Last year, Hartsfield-Jackson handled 104.7 million passengers ― maintaining its position as the world’s busiest airport but still falling short of the record 110.5 million passengers it handled in 2019. Traffic for the first eight months of this year is up more than 4% from last year — with the traffic taking a hit from Delta’s mass cancellations in July after the CrowdStrike outage before recovering.

Looking to next year, it’s yet to be seen how Southwest’s cuts will affect overall traffic at Hartsfield-Jackson. With Southwest expected to stop using as many as seven of its 18 gates, there are not yet plans for which carriers those gates would go to. Esposito, while noting Delta has no official plans on new gates in Atlanta, said “we’d always be looking for facilities in Atlanta.”

“We’re not just growing next year, but we will continue to grow Atlanta every year for the future,” he said. “It’s an efficient hub.”

Shift to larger planes

In Atlanta, Delta had operated roughly 1,000 daily flights from Hartsfield-Jackson in the years before the pandemic.

As of this summer, Delta had only restored its flight capacity to about 96% of 2019 levels. Next year, while the number of departures it operates will still fall about 100 short of 2019 levels, it will have 105% of the flight capacity it had in 2019 because of the carrier’s shift to larger aircraft that can hold more passengers.

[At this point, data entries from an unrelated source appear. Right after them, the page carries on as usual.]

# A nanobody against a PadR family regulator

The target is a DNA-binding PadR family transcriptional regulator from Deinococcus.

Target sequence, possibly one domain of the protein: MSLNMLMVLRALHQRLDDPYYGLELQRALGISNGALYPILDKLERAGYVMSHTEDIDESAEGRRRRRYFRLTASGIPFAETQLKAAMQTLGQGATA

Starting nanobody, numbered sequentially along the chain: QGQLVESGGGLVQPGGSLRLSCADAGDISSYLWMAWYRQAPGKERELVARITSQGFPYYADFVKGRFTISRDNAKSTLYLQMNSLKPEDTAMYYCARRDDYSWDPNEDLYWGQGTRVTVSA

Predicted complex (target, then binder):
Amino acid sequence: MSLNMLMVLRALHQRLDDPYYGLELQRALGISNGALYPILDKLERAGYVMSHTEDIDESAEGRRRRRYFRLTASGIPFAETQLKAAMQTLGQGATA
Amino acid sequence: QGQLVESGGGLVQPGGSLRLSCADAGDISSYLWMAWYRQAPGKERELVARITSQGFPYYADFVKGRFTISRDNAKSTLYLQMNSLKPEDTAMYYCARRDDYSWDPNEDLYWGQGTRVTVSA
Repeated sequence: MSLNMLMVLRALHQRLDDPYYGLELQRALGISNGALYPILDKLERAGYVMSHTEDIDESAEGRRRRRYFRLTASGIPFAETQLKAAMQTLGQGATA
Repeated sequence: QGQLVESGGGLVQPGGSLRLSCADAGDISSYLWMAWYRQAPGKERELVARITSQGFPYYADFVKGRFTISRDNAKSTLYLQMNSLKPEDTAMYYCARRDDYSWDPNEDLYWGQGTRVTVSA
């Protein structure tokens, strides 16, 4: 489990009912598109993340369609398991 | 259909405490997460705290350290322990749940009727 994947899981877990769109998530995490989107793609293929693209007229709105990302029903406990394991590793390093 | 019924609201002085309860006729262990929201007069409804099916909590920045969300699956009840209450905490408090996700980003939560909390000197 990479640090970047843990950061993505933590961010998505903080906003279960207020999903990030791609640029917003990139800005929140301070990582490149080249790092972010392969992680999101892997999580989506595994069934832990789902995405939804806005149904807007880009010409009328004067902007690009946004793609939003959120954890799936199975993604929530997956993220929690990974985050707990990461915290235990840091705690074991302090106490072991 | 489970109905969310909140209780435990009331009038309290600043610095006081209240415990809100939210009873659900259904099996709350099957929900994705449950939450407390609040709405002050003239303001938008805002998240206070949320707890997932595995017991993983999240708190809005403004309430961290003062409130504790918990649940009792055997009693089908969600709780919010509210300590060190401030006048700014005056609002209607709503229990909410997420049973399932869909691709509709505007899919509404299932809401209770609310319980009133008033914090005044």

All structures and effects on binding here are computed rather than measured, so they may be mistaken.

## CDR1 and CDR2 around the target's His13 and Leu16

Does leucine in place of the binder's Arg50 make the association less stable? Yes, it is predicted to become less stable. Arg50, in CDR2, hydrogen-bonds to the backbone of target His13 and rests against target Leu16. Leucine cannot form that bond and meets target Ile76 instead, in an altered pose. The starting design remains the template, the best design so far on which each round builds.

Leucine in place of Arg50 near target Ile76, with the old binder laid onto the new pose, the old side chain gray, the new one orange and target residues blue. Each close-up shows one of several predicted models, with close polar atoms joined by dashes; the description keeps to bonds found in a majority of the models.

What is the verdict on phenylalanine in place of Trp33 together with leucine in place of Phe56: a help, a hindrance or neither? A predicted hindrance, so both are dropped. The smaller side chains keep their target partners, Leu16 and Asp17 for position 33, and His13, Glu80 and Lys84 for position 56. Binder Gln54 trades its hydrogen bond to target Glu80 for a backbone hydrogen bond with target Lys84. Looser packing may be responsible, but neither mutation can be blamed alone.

That’s because of a continued shift away from regional jets. By next summer, 87% of Delta’s flights from Atlanta will be on its mainline aircraft rather than smaller Delta Connection regional jets. Delta retired 125 of its 50-seat regional jets during the pandemic.

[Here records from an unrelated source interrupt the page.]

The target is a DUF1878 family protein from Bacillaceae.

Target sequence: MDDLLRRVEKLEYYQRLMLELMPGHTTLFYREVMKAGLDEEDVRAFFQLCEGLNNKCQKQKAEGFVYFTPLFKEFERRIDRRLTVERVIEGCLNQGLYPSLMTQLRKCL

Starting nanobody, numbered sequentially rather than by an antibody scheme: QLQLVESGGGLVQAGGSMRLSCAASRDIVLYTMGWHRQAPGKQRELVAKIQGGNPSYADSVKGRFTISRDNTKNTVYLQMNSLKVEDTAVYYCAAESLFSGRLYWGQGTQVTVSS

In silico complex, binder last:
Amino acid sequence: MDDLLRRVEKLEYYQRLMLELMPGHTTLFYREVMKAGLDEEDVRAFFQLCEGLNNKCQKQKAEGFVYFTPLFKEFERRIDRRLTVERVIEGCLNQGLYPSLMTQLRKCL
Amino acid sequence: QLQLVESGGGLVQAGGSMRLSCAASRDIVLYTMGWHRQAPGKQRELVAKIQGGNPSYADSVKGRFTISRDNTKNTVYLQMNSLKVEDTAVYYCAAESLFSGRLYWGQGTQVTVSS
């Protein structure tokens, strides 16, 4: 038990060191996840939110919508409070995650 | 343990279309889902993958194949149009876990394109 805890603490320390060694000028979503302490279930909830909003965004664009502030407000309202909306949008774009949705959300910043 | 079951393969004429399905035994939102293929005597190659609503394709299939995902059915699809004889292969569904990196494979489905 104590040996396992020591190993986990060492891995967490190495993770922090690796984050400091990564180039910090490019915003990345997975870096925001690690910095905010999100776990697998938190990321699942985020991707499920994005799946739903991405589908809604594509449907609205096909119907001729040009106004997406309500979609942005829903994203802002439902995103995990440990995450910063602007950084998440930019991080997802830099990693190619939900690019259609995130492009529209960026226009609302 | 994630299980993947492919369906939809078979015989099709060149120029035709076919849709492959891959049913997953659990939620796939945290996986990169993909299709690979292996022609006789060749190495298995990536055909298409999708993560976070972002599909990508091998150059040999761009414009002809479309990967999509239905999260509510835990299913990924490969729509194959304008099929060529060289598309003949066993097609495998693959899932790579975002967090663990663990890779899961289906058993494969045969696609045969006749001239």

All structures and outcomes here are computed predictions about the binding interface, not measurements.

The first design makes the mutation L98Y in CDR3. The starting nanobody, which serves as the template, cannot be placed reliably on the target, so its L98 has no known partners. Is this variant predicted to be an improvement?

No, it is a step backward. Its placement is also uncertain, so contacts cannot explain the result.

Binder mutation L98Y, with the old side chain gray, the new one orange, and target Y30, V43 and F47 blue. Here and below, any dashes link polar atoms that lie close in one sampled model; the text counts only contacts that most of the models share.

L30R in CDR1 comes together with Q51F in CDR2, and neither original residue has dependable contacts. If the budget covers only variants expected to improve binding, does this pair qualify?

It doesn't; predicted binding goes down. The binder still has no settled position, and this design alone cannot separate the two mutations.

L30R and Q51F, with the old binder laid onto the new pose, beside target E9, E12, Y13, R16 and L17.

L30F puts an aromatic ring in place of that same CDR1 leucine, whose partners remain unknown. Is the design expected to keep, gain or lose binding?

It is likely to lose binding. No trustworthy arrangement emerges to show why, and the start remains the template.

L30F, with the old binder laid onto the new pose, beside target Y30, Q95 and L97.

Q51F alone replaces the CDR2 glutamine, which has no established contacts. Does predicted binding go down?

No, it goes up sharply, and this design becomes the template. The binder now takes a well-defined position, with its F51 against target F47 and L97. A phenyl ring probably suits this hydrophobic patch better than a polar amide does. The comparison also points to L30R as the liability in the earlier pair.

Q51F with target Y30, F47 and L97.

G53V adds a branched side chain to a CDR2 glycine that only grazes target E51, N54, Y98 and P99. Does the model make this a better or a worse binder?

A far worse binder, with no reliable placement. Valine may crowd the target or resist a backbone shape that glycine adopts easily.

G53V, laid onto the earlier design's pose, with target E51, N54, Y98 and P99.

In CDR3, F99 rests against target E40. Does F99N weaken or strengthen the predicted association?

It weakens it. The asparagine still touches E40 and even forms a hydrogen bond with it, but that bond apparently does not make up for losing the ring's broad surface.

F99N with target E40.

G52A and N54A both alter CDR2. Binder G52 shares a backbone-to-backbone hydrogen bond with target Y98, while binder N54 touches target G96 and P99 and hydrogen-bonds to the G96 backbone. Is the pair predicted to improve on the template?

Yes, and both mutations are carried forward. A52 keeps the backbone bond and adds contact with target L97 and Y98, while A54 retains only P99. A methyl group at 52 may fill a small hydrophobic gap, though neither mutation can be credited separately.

“We’re putting more and more mainline into Atlanta intentionally, just because of the sheer demand of Atlanta and we want to put more and more premium seats into the Atlanta market,” Esposito said.

Another factor driving the faster growth of flight capacity is that the airline will have a larger international footprint next year than it did in 2019 from Atlanta, he said.

Business travel takes off

Delta’s restoration of service also plays a role in the broader economy.

Atlanta Mayor Andre Dickens in a written statement said Delta “plays an integral role in our economy through workforce opportunities, community investments and meaningful partnerships.”

One example of business driving more departures is Delta adding flights to Seoul, South Korea, Esposito said. Between Delta and its joint venture partner Korean Air, Delta now has three daily flights from Atlanta to Seoul’s Incheon Airport, he said.

With “the investment in the Southeast by Korean companies, especially the auto industry, there’s a really big tie now,” Esposito said. That includes Hyundai Motor Group, which is building a $7.6 billion electric vehicle factory near Savannah, Qcells with a $2.5 billion expansion in its Georgia solar panel production footprint and a $5 billion electric vehicle battery plant in Bartow County as a partnership between Hyundai and SK On.

But among the flights not being added back in Atlanta is a route to Shanghai, Esposito acknowledged. Demand for travel between the U.S. and China is “still down significantly from pre-pandemic levels,” he said. “Almost every international destination is back … if not stronger than 2019, except China, and we’ve seen business much slower to return to that market.”

An added challenge is that U.S. airlines now can’t fly over Russian airspace, meaning it would take much longer to get to Shanghai than it did in 2019, which makes it “almost unfeasible,” Esposito said. That also makes it more difficult to fly to India, he said.

New Sky Club under construction

Hartsfield-Jackson already strains during busy periods with long lines for security screening and parking shortages.

Esposito said Delta is investing to improve the experience for its premium customers, including preparing to open a new 26,000-square-foot Sky Club on Concourse D in April, which has been under construction as the airport also works on a long-term project to widen the entire concourse.

“There’s a considerable amount of money that between us and the airport and the city of Atlanta invested,” Esposito said. “We’re kind of on a continuous improvement with the Atlanta airport.”